### What to do
Across the data below, state how many lines hold "does", and reply with nothing but that number.
━━━━━ Data provided ━━━━━
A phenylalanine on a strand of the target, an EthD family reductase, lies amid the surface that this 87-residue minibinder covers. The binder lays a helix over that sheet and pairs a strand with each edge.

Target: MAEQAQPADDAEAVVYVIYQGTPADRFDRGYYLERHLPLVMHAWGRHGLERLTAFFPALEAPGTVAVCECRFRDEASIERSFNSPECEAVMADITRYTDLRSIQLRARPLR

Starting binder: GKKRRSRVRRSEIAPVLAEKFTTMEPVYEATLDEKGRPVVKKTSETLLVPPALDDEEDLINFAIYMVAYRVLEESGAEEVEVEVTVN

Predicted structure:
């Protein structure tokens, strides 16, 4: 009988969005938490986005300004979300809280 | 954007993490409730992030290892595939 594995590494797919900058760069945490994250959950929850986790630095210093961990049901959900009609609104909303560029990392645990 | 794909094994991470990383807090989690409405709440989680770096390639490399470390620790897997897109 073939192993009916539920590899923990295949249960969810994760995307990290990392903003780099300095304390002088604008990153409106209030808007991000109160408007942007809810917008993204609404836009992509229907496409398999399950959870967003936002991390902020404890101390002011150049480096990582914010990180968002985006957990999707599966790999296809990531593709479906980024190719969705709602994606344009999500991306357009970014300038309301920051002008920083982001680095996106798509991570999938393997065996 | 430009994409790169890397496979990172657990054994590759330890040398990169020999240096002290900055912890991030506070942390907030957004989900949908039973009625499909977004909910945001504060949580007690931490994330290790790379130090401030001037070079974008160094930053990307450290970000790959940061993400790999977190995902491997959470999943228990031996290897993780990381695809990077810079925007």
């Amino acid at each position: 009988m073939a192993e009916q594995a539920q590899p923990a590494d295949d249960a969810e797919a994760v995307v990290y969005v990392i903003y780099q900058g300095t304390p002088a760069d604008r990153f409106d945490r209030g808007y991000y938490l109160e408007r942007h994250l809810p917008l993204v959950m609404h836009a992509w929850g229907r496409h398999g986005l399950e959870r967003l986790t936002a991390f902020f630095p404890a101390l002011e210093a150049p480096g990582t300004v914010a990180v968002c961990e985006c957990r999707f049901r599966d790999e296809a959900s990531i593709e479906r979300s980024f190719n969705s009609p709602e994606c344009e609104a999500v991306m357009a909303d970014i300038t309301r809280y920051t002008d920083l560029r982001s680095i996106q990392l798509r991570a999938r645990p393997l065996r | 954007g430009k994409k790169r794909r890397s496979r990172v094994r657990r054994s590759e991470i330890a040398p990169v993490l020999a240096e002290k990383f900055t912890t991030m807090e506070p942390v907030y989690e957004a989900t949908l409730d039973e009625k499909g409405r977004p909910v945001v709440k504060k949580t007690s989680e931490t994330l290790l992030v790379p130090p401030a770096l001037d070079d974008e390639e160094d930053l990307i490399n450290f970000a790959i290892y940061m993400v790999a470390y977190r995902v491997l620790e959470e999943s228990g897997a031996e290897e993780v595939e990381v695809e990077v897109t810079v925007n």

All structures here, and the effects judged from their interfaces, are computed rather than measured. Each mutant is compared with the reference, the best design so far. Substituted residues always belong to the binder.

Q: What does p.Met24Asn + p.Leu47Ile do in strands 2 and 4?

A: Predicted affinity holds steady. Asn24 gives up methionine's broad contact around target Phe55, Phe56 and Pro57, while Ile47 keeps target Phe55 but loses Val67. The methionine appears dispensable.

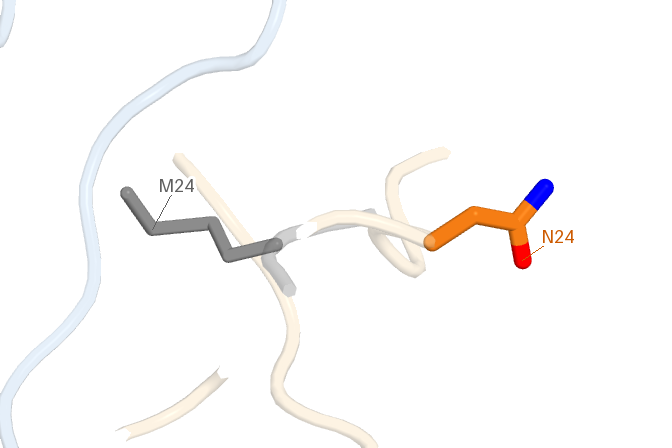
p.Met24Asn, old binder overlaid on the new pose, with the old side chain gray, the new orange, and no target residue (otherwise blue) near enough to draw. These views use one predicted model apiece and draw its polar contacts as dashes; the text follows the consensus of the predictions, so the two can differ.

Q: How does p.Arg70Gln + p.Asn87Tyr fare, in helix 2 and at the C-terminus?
━━━━━
### Exercise response
2